[Activity] Before copying the entries, remove the pictures; everything else stays exactly as it is.

[Extracted material]

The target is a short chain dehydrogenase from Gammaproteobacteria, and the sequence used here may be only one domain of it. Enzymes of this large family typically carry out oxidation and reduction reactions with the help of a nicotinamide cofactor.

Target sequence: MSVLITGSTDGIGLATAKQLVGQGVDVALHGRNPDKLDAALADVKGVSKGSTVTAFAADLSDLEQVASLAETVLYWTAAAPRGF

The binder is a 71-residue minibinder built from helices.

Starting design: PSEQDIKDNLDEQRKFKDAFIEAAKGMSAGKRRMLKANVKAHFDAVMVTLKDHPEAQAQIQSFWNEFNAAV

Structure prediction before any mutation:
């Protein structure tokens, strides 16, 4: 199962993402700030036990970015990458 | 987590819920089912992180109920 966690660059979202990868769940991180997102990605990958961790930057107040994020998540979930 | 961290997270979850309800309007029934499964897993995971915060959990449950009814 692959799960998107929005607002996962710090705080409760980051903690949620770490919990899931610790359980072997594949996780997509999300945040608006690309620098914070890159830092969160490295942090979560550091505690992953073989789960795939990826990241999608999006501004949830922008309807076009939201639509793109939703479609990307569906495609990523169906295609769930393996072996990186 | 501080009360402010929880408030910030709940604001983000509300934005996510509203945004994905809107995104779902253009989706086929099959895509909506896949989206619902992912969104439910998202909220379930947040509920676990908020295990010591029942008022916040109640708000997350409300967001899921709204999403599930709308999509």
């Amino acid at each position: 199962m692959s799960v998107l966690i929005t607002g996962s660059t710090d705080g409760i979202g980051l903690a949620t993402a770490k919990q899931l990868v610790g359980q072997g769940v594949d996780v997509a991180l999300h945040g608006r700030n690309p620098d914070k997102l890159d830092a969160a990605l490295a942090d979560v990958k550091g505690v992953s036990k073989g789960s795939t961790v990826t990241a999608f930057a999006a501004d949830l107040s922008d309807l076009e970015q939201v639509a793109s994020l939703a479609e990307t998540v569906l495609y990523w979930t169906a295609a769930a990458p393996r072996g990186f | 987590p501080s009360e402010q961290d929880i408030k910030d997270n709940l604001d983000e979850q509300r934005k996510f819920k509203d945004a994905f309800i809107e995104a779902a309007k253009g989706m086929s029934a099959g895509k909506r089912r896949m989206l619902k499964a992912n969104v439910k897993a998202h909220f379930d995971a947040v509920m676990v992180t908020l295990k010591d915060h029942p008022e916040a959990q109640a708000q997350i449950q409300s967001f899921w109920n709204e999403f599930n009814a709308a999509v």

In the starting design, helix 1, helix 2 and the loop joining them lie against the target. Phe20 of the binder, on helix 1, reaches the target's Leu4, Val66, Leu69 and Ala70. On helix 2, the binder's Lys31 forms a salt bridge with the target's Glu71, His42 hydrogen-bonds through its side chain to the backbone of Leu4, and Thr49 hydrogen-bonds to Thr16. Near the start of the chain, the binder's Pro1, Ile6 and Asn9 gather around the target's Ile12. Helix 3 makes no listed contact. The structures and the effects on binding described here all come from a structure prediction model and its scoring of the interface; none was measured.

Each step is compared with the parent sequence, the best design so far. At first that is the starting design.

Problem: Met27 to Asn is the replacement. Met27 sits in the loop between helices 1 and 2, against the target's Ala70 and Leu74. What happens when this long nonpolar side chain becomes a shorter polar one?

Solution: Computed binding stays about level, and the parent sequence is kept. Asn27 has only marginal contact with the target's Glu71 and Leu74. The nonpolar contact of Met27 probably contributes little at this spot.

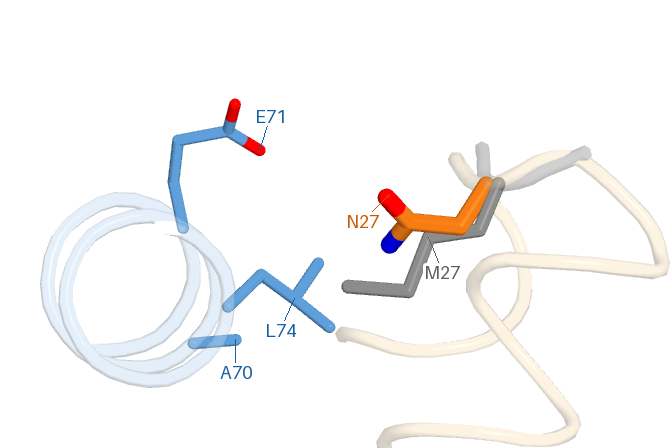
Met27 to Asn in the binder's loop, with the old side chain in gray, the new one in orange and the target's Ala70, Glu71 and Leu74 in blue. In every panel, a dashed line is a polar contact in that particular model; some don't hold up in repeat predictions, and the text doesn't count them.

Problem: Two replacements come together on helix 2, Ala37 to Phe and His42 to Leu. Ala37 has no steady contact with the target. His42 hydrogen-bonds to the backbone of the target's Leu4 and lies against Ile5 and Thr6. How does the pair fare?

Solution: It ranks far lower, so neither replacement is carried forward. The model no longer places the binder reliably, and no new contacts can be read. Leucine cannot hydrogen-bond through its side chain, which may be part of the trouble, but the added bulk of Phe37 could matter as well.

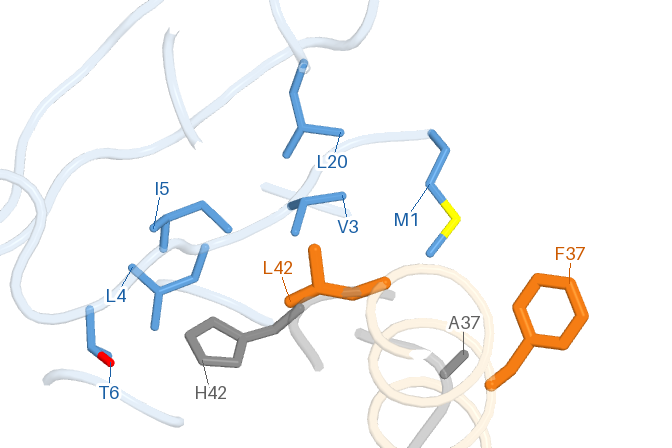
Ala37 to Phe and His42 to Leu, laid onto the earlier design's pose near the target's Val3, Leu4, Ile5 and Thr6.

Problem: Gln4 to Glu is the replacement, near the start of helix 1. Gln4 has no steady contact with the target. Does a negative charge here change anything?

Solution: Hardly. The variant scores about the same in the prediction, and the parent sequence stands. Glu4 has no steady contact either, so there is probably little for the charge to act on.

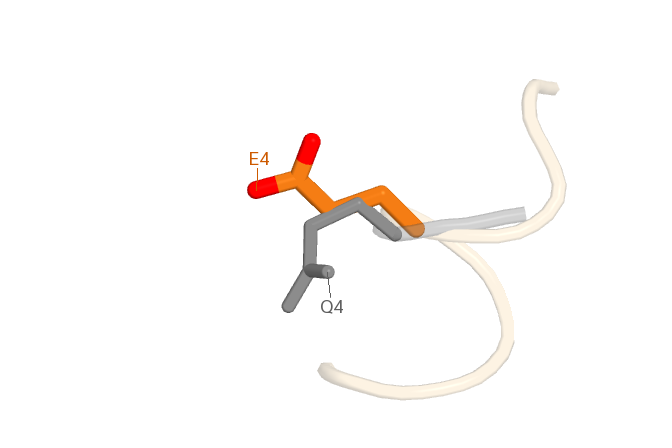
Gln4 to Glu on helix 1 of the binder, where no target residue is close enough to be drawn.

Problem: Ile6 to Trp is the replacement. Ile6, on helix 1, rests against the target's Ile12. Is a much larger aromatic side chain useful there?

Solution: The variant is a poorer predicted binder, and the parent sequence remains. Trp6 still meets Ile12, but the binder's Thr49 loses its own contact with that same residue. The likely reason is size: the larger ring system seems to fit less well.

[Reply]
The target is a short chain dehydrogenase from Gammaproteobacteria, and the sequence used here may be only one domain of it. Enzymes of this large family typically carry out oxidation and reduction reactions with the help of a nicotinamide cofactor.

Target sequence: MSVLITGSTDGIGLATAKQLVGQGVDVALHGRNPDKLDAALADVKGVSKGSTVTAFAADLSDLEQVASLAETVLYWTAAAPRGF

The binder is a 71-residue minibinder built from helices.

Starting design: PSEQDIKDNLDEQRKFKDAFIEAAKGMSAGKRRMLKANVKAHFDAVMVTLKDHPEAQAQIQSFWNEFNAAV

Structure prediction before any mutation:
């Protein structure tokens, strides 16, 4: 199962993402700030036990970015990458 | 987590819920089912992180109920 966690660059979202990868769940991180997102990605990958961790930057107040994020998540979930 | 961290997270979850309800309007029934499964897993995971915060959990449950009814 692959799960998107929005607002996962710090705080409760980051903690949620770490919990899931610790359980072997594949996780997509999300945040608006690309620098914070890159830092969160490295942090979560550091505690992953073989789960795939990826990241999608999006501004949830922008309807076009939201639509793109939703479609990307569906495609990523169906295609769930393996072996990186 | 501080009360402010929880408030910030709940604001983000509300934005996510509203945004994905809107995104779902253009989706086929099959895509909506896949989206619902992912969104439910998202909220379930947040509920676990908020295990010591029942008022916040109640708000997350409300967001899921709204999403599930709308999509």
């Amino acid at each position: 199962m692959s799960v998107l966690i929005t607002g996962s660059t710090d705080g409760i979202g980051l903690a949620t993402a770490k919990q899931l990868v610790g359980q072997g769940v594949d996780v997509a991180l999300h945040g608006r700030n690309p620098d914070k997102l890159d830092a969160a990605l490295a942090d979560v990958k550091g505690v992953s036990k073989g789960s795939t961790v990826t990241a999608f930057a999006a501004d949830l107040s922008d309807l076009e970015q939201v639509a793109s994020l939703a479609e990307t998540v569906l495609y990523w979930t169906a295609a769930a990458p393996r072996g990186f | 987590p501080s009360e402010q961290d929880i408030k910030d997270n709940l604001d983000e979850q509300r934005k996510f819920k509203d945004a994905f309800i809107e995104a779902a309007k253009g989706m086929s029934a099959g895509k909506r089912r896949m989206l619902k499964a992912n969104v439910k897993a998202h909220f379930d995971a947040v509920m676990v992180t908020l295990k010591d915060h029942p008022e916040a959990q109640a708000q997350i449950q409300s967001f899921w109920n709204e999403f599930n009814a709308a999509v």

In the starting design, helix 1, helix 2 and the loop joining them lie against the target. Phe20 of the binder, on helix 1, reaches the target's Leu4, Val66, Leu69 and Ala70. On helix 2, the binder's Lys31 forms a salt bridge with the target's Glu71, His42 hydrogen-bonds through its side chain to the backbone of Leu4, and Thr49 hydrogen-bonds to Thr16. Near the start of the chain, the binder's Pro1, Ile6 and Asn9 gather around the target's Ile12. Helix 3 makes no listed contact. The structures and the effects on binding described here all come from a structure prediction model and its scoring of the interface; none was measured.

Each step is compared with the parent sequence, the best design so far. At first that is the starting design.

Problem: Met27 to Asn is the replacement. Met27 sits in the loop between helices 1 and 2, against the target's Ala70 and Leu74. What happens when this long nonpolar side chain becomes a shorter polar one?

Solution: Computed binding stays about level, and the parent sequence is kept. Asn27 has only marginal contact with the target's Glu71 and Leu74. The nonpolar contact of Met27 probably contributes little at this spot.

Met27 to Asn in the binder's loop, with the old side chain in gray, the new one in orange and the target's Ala70, Glu71 and Leu74 in blue. In every panel, a dashed line is a polar contact in that particular model; some don't hold up in repeat predictions, and the text doesn't count them.

Problem: Two replacements come together on helix 2, Ala37 to Phe and His42 to Leu. Ala37 has no steady contact with the target. His42 hydrogen-bonds to the backbone of the target's Leu4 and lies against Ile5 and Thr6. How does the pair fare?

Solution: It ranks far lower, so neither replacement is carried forward. The model no longer places the binder reliably, and no new contacts can be read. Leucine cannot hydrogen-bond through its side chain, which may be part of the trouble, but the added bulk of Phe37 could matter as well.

Ala37 to Phe and His42 to Leu, laid onto the earlier design's pose near the target's Val3, Leu4, Ile5 and Thr6.

Problem: Gln4 to Glu is the replacement, near the start of helix 1. Gln4 has no steady contact with the target. Does a negative charge here change anything?

Solution: Hardly. The variant scores about the same in the prediction, and the parent sequence stands. Glu4 has no steady contact either, so there is probably little for the charge to act on.

Gln4 to Glu on helix 1 of the binder, where no target residue is close enough to be drawn.

Problem: Ile6 to Trp is the replacement. Ile6, on helix 1, rests against the target's Ile12. Is a much larger aromatic side chain useful there?

Solution: The variant is a poorer predicted binder, and the parent sequence remains. Trp6 still meets Ile12, but the binder's Thr49 loses its own contact with that same residue. The likely reason is size: the larger ring system seems to fit less well.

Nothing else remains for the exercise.